* TASK BRIEF *
Could you transcribe every entry exactly, leaving nothing out?

* DATA FOR REVIEW *
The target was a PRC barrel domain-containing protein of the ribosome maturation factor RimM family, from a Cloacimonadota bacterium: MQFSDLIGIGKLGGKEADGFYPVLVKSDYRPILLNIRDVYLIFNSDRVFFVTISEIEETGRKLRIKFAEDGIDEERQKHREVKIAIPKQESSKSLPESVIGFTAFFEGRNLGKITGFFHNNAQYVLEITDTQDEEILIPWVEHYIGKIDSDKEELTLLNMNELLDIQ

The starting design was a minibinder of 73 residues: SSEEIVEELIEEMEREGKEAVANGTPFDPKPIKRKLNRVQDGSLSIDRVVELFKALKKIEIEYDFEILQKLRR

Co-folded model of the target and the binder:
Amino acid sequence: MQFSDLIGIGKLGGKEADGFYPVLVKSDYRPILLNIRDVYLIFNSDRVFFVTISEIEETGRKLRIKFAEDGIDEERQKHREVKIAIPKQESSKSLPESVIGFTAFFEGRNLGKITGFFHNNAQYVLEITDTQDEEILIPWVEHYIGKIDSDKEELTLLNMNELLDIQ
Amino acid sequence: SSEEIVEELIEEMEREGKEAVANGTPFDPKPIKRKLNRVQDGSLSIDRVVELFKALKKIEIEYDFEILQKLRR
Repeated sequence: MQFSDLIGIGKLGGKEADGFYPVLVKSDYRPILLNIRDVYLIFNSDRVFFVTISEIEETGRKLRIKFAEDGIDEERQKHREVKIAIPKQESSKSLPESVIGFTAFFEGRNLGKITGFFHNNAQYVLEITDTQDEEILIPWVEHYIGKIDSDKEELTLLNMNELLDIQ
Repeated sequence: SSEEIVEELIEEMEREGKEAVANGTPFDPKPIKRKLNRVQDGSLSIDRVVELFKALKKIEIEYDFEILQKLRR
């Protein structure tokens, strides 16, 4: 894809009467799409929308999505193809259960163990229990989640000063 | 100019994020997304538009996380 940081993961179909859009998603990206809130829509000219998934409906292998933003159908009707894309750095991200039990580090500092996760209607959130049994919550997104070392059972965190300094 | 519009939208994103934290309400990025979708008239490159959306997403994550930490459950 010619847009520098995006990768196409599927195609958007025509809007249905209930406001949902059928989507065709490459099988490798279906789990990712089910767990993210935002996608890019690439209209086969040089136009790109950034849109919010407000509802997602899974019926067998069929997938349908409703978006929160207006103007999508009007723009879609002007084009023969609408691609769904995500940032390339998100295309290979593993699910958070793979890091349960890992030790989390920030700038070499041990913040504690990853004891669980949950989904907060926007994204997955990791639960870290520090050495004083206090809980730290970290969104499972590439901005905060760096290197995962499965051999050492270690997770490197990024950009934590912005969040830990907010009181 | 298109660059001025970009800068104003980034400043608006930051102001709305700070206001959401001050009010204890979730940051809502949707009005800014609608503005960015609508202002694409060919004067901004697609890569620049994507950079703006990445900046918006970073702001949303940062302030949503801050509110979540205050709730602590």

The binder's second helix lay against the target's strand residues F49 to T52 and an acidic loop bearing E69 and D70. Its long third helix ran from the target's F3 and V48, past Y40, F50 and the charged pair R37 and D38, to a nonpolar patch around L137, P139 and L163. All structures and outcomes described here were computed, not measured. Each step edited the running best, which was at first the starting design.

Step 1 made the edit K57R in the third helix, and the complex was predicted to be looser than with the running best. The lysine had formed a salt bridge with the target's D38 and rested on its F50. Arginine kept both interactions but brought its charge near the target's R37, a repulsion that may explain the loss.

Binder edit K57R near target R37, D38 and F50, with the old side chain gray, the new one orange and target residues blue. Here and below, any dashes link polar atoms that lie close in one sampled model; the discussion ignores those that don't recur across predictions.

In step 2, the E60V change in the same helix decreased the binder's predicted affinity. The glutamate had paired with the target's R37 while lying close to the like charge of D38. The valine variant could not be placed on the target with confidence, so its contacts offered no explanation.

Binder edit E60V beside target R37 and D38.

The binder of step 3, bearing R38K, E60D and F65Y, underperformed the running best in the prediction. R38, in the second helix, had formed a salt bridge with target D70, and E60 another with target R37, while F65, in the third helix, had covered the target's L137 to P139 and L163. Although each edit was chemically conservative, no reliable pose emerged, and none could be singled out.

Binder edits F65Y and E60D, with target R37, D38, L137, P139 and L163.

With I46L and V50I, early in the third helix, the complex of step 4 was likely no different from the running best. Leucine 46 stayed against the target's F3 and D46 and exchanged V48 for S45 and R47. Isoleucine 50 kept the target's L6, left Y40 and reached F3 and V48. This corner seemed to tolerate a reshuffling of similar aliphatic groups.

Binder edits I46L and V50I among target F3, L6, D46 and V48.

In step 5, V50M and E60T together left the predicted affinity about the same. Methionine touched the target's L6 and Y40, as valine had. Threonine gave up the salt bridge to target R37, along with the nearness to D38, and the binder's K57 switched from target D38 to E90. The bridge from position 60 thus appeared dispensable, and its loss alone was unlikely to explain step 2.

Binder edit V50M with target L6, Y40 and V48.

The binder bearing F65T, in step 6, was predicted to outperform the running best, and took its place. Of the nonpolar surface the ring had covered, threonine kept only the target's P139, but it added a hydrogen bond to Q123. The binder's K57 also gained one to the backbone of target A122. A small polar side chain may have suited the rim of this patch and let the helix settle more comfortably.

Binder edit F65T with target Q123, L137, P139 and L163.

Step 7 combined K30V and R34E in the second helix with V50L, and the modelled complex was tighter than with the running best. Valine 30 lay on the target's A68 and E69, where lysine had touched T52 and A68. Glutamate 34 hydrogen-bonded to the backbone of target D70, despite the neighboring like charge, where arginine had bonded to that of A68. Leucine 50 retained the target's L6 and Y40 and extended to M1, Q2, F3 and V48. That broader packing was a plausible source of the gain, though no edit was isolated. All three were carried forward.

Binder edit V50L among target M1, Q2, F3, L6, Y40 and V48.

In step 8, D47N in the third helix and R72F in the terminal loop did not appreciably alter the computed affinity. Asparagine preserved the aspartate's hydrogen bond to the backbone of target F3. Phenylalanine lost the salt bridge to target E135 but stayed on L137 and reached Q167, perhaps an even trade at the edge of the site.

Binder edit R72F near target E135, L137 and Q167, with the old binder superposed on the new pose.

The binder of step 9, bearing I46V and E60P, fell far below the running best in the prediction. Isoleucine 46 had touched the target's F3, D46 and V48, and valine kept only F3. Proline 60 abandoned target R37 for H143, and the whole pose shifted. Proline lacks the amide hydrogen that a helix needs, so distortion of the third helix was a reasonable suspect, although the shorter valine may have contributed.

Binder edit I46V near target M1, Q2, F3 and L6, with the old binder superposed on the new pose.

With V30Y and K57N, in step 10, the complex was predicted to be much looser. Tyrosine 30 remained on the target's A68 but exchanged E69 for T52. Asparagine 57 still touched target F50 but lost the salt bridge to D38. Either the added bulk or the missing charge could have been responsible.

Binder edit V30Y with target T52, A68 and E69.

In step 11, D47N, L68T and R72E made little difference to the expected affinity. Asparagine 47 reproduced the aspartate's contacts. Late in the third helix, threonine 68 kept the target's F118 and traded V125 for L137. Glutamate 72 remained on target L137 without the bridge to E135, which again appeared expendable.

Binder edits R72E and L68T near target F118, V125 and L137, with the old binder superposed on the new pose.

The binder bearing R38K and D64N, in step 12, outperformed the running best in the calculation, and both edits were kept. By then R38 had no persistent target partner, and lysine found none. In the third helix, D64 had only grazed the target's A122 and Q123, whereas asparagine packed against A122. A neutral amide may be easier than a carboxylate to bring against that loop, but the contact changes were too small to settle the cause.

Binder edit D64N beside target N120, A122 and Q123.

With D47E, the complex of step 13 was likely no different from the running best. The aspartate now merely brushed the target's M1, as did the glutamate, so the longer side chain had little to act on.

* SOLUTION FOR THIS EXERCISE *
The target was a PRC barrel domain-containing protein of the ribosome maturation factor RimM family, from a Cloacimonadota bacterium: MQFSDLIGIGKLGGKEADGFYPVLVKSDYRPILLNIRDVYLIFNSDRVFFVTISEIEETGRKLRIKFAEDGIDEERQKHREVKIAIPKQESSKSLPESVIGFTAFFEGRNLGKITGFFHNNAQYVLEITDTQDEEILIPWVEHYIGKIDSDKEELTLLNMNELLDIQ

The starting design was a minibinder of 73 residues: SSEEIVEELIEEMEREGKEAVANGTPFDPKPIKRKLNRVQDGSLSIDRVVELFKALKKIEIEYDFEILQKLRR

Co-folded model of the target and the binder:
Amino acid sequence: MQFSDLIGIGKLGGKEADGFYPVLVKSDYRPILLNIRDVYLIFNSDRVFFVTISEIEETGRKLRIKFAEDGIDEERQKHREVKIAIPKQESSKSLPESVIGFTAFFEGRNLGKITGFFHNNAQYVLEITDTQDEEILIPWVEHYIGKIDSDKEELTLLNMNELLDIQ
Amino acid sequence: SSEEIVEELIEEMEREGKEAVANGTPFDPKPIKRKLNRVQDGSLSIDRVVELFKALKKIEIEYDFEILQKLRR
Repeated sequence: MQFSDLIGIGKLGGKEADGFYPVLVKSDYRPILLNIRDVYLIFNSDRVFFVTISEIEETGRKLRIKFAEDGIDEERQKHREVKIAIPKQESSKSLPESVIGFTAFFEGRNLGKITGFFHNNAQYVLEITDTQDEEILIPWVEHYIGKIDSDKEELTLLNMNELLDIQ
Repeated sequence: SSEEIVEELIEEMEREGKEAVANGTPFDPKPIKRKLNRVQDGSLSIDRVVELFKALKKIEIEYDFEILQKLRR
């Protein structure tokens, strides 16, 4: 894809009467799409929308999505193809259960163990229990989640000063 | 100019994020997304538009996380 940081993961179909859009998603990206809130829509000219998934409906292998933003159908009707894309750095991200039990580090500092996760209607959130049994919550997104070392059972965190300094 | 519009939208994103934290309400990025979708008239490159959306997403994550930490459950 010619847009520098995006990768196409599927195609958007025509809007249905209930406001949902059928989507065709490459099988490798279906789990990712089910767990993210935002996608890019690439209209086969040089136009790109950034849109919010407000509802997602899974019926067998069929997938349908409703978006929160207006103007999508009007723009879609002007084009023969609408691609769904995500940032390339998100295309290979593993699910958070793979890091349960890992030790989390920030700038070499041990913040504690990853004891669980949950989904907060926007994204997955990791639960870290520090050495004083206090809980730290970290969104499972590439901005905060760096290197995962499965051999050492270690997770490197990024950009934590912005969040830990907010009181 | 298109660059001025970009800068104003980034400043608006930051102001709305700070206001959401001050009010204890979730940051809502949707009005800014609608503005960015609508202002694409060919004067901004697609890569620049994507950079703006990445900046918006970073702001949303940062302030949503801050509110979540205050709730602590």

The binder's second helix lay against the target's strand residues F49 to T52 and an acidic loop bearing E69 and D70. Its long third helix ran from the target's F3 and V48, past Y40, F50 and the charged pair R37 and D38, to a nonpolar patch around L137, P139 and L163. All structures and outcomes described here were computed, not measured. Each step edited the running best, which was at first the starting design.

Step 1 made the edit K57R in the third helix, and the complex was predicted to be looser than with the running best. The lysine had formed a salt bridge with the target's D38 and rested on its F50. Arginine kept both interactions but brought its charge near the target's R37, a repulsion that may explain the loss.

Binder edit K57R near target R37, D38 and F50, with the old side chain gray, the new one orange and target residues blue. Here and below, any dashes link polar atoms that lie close in one sampled model; the discussion ignores those that don't recur across predictions.

In step 2, the E60V change in the same helix decreased the binder's predicted affinity. The glutamate had paired with the target's R37 while lying close to the like charge of D38. The valine variant could not be placed on the target with confidence, so its contacts offered no explanation.

Binder edit E60V beside target R37 and D38.

The binder of step 3, bearing R38K, E60D and F65Y, underperformed the running best in the prediction. R38, in the second helix, had formed a salt bridge with target D70, and E60 another with target R37, while F65, in the third helix, had covered the target's L137 to P139 and L163. Although each edit was chemically conservative, no reliable pose emerged, and none could be singled out.

Binder edits F65Y and E60D, with target R37, D38, L137, P139 and L163.

With I46L and V50I, early in the third helix, the complex of step 4 was likely no different from the running best. Leucine 46 stayed against the target's F3 and D46 and exchanged V48 for S45 and R47. Isoleucine 50 kept the target's L6, left Y40 and reached F3 and V48. This corner seemed to tolerate a reshuffling of similar aliphatic groups.

Binder edits I46L and V50I among target F3, L6, D46 and V48.

In step 5, V50M and E60T together left the predicted affinity about the same. Methionine touched the target's L6 and Y40, as valine had. Threonine gave up the salt bridge to target R37, along with the nearness to D38, and the binder's K57 switched from target D38 to E90. The bridge from position 60 thus appeared dispensable, and its loss alone was unlikely to explain step 2.

Binder edit V50M with target L6, Y40 and V48.

The binder bearing F65T, in step 6, was predicted to outperform the running best, and took its place. Of the nonpolar surface the ring had covered, threonine kept only the target's P139, but it added a hydrogen bond to Q123. The binder's K57 also gained one to the backbone of target A122. A small polar side chain may have suited the rim of this patch and let the helix settle more comfortably.

Binder edit F65T with target Q123, L137, P139 and L163.

Step 7 combined K30V and R34E in the second helix with V50L, and the modelled complex was tighter than with the running best. Valine 30 lay on the target's A68 and E69, where lysine had touched T52 and A68. Glutamate 34 hydrogen-bonded to the backbone of target D70, despite the neighboring like charge, where arginine had bonded to that of A68. Leucine 50 retained the target's L6 and Y40 and extended to M1, Q2, F3 and V48. That broader packing was a plausible source of the gain, though no edit was isolated. All three were carried forward.

Binder edit V50L among target M1, Q2, F3, L6, Y40 and V48.

In step 8, D47N in the third helix and R72F in the terminal loop did not appreciably alter the computed affinity. Asparagine preserved the aspartate's hydrogen bond to the backbone of target F3. Phenylalanine lost the salt bridge to target E135 but stayed on L137 and reached Q167, perhaps an even trade at the edge of the site.

Binder edit R72F near target E135, L137 and Q167, with the old binder superposed on the new pose.

The binder of step 9, bearing I46V and E60P, fell far below the running best in the prediction. Isoleucine 46 had touched the target's F3, D46 and V48, and valine kept only F3. Proline 60 abandoned target R37 for H143, and the whole pose shifted. Proline lacks the amide hydrogen that a helix needs, so distortion of the third helix was a reasonable suspect, although the shorter valine may have contributed.

Binder edit I46V near target M1, Q2, F3 and L6, with the old binder superposed on the new pose.

With V30Y and K57N, in step 10, the complex was predicted to be much looser. Tyrosine 30 remained on the target's A68 but exchanged E69 for T52. Asparagine 57 still touched target F50 but lost the salt bridge to D38. Either the added bulk or the missing charge could have been responsible.

Binder edit V30Y with target T52, A68 and E69.

In step 11, D47N, L68T and R72E made little difference to the expected affinity. Asparagine 47 reproduced the aspartate's contacts. Late in the third helix, threonine 68 kept the target's F118 and traded V125 for L137. Glutamate 72 remained on target L137 without the bridge to E135, which again appeared expendable.

Binder edits R72E and L68T near target F118, V125 and L137, with the old binder superposed on the new pose.

The binder bearing R38K and D64N, in step 12, outperformed the running best in the calculation, and both edits were kept. By then R38 had no persistent target partner, and lysine found none. In the third helix, D64 had only grazed the target's A122 and Q123, whereas asparagine packed against A122. A neutral amide may be easier than a carboxylate to bring against that loop, but the contact changes were too small to settle the cause.

Binder edit D64N beside target N120, A122 and Q123.

With D47E, the complex of step 13 was likely no different from the running best. The aspartate now merely brushed the target's M1, as did the glutamate, so the longer side chain had little to act on.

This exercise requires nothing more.